Non è già chiaro che il corallo fornisce alle alghe un ambiente protetto e composti necessari per la fotosintesi e che le alghe, in cambio, producono ossigeno e aiutano il corallo a rimuovere i rifiuti?
Sì, questo è chiaro, ma noi stiamo cercando di individuare quali siano, esattamente, le molecole che caratterizzano questa simbiosi. In altre simbiosi più studiate (come quelle tra diversi tipi di piante e funghi/batteri, per esempio legumi e rhizobium) si è scoperto che esistono diverse classi di molecole che sono fondamentali per il mantenimento di una simbiosi mutualistica a lungo termine. Queste molecole permettono agli organismi nella simbiosi di riconoscersi come partner benefici e non come potenziali rivali. Noi stiamo cercando di capire se queste molecole sono importanti anche nella simbiosi dei coralli. In particolare, ci stiamo concentrando sulle oxilipine, classe di molecole che si sono rilevate fondamentali nella comunicazione tra partner in diversi altri tipi di simbiosi (piante, funghi, protozoi, batteri).
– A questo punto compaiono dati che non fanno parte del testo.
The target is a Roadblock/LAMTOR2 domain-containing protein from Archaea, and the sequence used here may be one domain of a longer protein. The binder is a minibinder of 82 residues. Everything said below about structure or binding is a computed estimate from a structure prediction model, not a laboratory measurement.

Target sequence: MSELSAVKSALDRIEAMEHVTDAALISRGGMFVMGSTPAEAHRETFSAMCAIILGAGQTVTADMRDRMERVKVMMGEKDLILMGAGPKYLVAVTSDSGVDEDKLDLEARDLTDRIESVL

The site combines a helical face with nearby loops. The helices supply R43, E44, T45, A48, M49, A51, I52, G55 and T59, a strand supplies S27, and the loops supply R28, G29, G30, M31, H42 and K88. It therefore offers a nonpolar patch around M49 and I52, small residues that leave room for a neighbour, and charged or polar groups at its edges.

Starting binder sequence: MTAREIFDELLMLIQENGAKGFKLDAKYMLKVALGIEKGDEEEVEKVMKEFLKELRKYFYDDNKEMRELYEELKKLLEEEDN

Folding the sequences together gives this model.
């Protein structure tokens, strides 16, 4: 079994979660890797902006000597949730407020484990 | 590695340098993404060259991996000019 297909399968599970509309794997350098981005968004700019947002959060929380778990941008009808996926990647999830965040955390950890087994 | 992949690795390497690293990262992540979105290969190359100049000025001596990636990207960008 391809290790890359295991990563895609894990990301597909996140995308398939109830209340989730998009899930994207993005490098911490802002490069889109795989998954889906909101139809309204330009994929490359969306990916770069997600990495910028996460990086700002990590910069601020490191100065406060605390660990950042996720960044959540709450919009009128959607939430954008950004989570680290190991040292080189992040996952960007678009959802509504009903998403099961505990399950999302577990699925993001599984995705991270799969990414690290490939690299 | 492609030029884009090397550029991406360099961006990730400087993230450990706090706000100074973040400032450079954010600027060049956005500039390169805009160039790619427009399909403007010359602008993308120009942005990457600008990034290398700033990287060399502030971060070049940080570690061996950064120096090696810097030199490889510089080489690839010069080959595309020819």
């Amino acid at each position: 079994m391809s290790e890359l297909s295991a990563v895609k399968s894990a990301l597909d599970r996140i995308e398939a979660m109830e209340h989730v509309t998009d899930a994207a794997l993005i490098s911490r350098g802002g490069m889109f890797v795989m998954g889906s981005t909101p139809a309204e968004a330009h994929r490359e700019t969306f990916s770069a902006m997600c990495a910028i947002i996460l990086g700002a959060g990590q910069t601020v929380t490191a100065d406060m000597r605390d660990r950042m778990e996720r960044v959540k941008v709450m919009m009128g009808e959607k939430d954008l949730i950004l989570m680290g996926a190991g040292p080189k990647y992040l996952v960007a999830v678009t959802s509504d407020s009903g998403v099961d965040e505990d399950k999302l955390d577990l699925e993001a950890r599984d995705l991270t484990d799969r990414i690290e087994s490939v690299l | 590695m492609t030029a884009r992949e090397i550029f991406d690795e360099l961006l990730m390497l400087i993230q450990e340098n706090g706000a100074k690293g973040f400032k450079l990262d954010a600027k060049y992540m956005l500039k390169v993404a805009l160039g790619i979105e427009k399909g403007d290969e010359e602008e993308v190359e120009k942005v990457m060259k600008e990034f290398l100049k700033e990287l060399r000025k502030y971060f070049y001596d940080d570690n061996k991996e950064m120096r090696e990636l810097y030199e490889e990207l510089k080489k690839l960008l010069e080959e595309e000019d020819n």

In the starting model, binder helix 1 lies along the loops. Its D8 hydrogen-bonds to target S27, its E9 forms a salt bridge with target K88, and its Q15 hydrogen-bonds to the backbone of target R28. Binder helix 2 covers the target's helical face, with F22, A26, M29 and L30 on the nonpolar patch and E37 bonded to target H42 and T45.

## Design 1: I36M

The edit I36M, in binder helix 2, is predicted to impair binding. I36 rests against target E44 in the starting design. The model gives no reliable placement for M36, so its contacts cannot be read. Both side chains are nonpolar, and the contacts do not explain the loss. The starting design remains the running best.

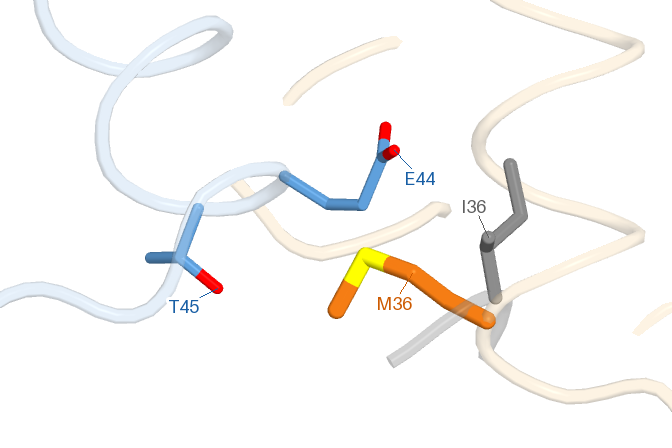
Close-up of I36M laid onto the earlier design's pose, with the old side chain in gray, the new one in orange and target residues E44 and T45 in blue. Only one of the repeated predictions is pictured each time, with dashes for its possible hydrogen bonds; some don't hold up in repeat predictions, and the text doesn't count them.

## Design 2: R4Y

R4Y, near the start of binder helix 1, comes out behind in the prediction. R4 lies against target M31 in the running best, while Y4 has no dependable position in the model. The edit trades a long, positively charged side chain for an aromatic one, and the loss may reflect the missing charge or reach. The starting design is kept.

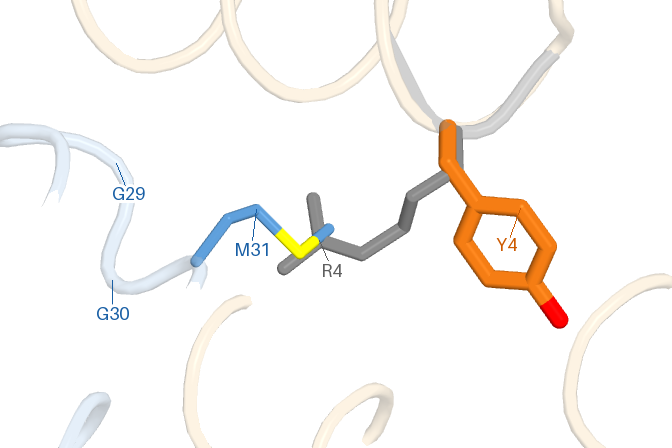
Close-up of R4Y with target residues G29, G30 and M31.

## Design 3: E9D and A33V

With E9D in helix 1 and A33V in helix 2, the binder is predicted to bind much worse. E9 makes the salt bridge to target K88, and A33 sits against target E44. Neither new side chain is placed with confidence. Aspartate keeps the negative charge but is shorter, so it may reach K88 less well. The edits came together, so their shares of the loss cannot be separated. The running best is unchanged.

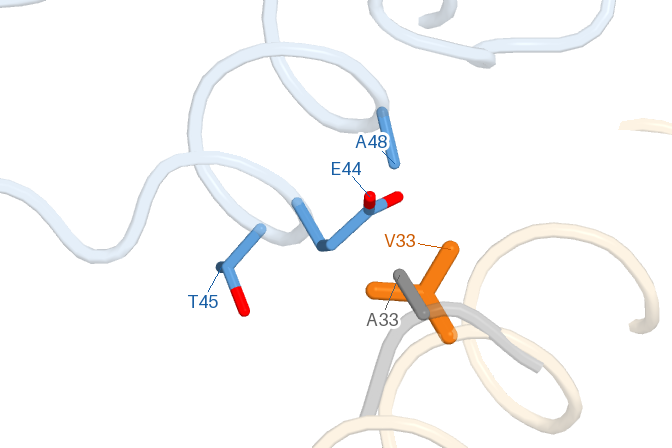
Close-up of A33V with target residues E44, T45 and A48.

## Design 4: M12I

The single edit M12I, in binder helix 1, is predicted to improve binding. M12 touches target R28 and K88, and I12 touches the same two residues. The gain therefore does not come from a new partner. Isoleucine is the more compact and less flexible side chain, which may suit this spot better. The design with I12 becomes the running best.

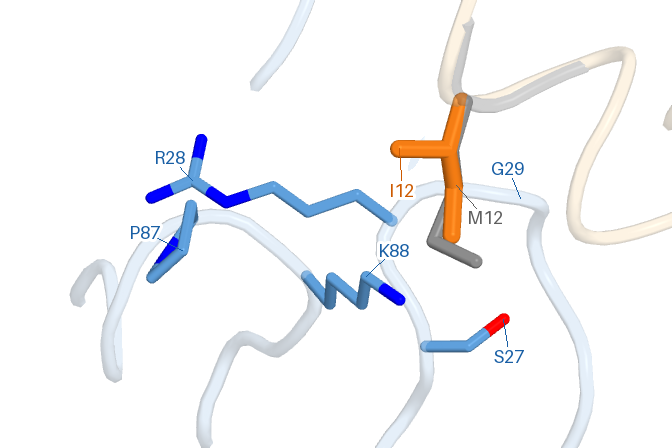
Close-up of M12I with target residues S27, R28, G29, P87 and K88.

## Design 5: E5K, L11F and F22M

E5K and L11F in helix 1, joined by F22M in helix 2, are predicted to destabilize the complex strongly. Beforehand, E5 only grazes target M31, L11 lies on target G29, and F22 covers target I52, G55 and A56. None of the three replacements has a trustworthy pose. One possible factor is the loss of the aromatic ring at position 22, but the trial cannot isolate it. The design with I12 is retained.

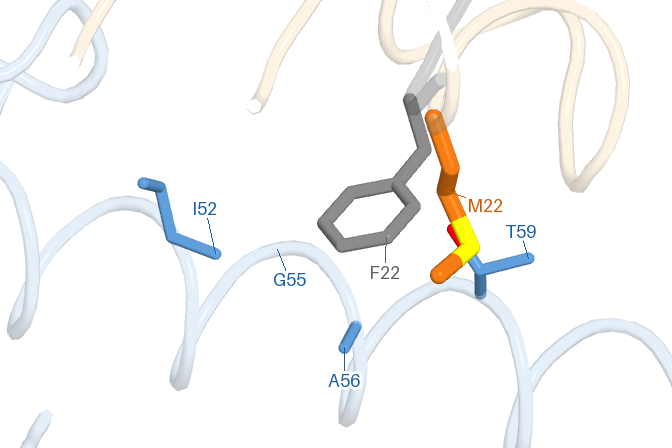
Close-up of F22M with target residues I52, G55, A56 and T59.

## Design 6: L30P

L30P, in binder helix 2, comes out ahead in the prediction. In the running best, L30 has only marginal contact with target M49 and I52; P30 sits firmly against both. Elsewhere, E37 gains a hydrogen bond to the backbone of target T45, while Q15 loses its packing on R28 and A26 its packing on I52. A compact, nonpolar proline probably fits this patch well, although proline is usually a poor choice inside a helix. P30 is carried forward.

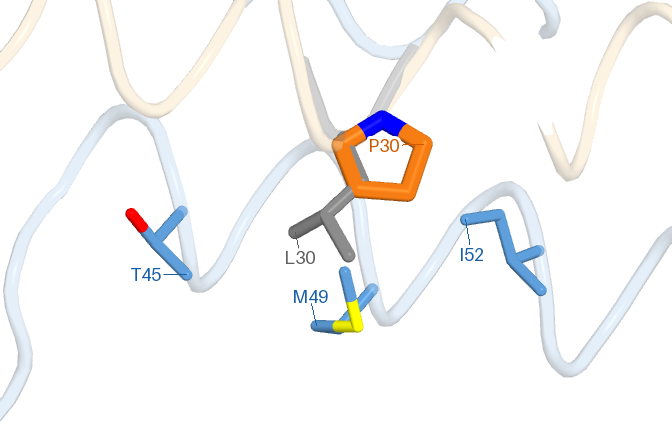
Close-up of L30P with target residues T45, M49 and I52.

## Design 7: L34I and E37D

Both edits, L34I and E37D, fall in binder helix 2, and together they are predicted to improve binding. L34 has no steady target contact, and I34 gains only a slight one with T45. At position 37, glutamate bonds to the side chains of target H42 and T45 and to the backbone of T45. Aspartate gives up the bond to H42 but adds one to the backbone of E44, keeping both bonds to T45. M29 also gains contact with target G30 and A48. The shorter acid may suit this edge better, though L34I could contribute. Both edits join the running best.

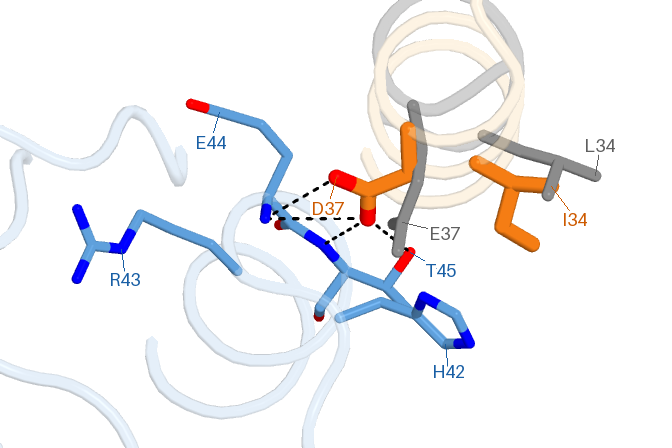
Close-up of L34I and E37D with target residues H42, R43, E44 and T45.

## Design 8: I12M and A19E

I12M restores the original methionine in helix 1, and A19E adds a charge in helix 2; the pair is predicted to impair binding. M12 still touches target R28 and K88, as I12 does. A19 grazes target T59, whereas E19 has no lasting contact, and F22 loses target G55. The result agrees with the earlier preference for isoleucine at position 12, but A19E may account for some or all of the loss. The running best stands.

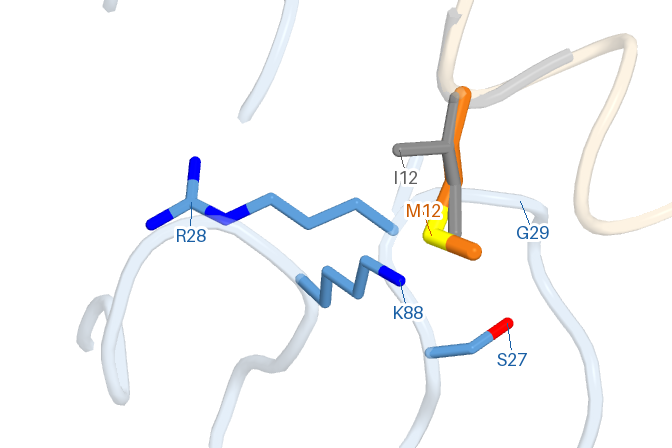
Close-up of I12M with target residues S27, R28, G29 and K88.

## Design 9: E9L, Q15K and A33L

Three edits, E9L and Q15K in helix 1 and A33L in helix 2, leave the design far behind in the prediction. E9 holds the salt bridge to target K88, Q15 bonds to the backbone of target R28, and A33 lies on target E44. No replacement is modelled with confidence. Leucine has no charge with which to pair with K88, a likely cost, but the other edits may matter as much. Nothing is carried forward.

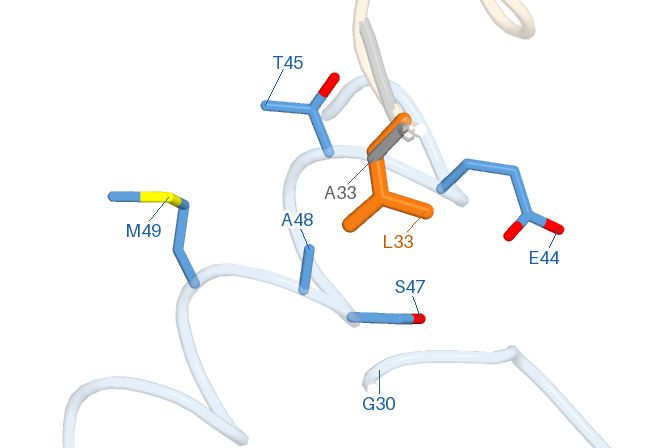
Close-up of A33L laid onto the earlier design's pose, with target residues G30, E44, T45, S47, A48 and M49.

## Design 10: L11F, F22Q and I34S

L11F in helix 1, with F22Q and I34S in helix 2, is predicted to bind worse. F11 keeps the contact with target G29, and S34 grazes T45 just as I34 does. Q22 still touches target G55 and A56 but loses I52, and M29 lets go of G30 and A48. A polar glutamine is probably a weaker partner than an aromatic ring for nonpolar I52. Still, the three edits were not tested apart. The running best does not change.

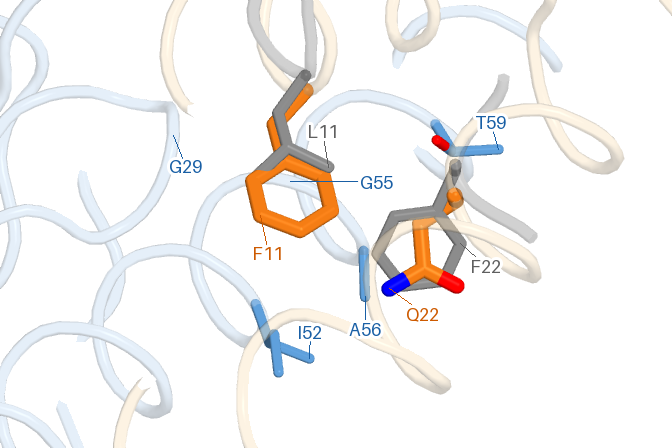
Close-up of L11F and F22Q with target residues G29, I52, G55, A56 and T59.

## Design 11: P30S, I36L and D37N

Dunque, con i suoi colleghi, sta cercando di capire come il corallo si accorda con l’alga per sopravvivere.
Noi, precisamente, studiamo la fisiologia del corallo. Vede, è difficile poter proporre una medicina se non si conoscono le caratteristiche del paziente. Questo è quello che cerchiamo di fare noi: individuare come funziona la comunicazione corallo/alga. Per il momento sappiamo perché il corallo diventa bianco e muore, ma nessuno ha ancora trovato il modo per evitare che ciò accada. Noi, per il momento, siamo giunti a stabilire che le oxilipine siano fondamentali per far sì che il corallo riconosca l’alga come partner benefico e non come un potenziale parassita.
E come si procederebbe se la oxilipina fosse la molecola della salvezza?
Fermo restando che siamo nel campo delle ipotesi, quella più accreditata – visto che le temperature continueranno ad aumentare – è quella di procedere a coralli geneticamente modificati, ovvero introdurre nel DNA dei coralli dei geni che renderebbero il reef più resiliente ai cambiamenti climatici. Più facile a dirlo che a farlo perché procedere in questo senso comporta un problema etico piuttosto importante: la scienza che interviene sulla natura selvaggia sfidando il rischio di sbilanciare l’intero ecosistema. La natura, non dimentichiamolo, è perfettamente bilanciata. I grossi mutamenti sono riconducibili agli interventi umani, compreso il fatto che, se non si troverà un rimedio, entro pochi anni tutti i coralli del reef moriranno.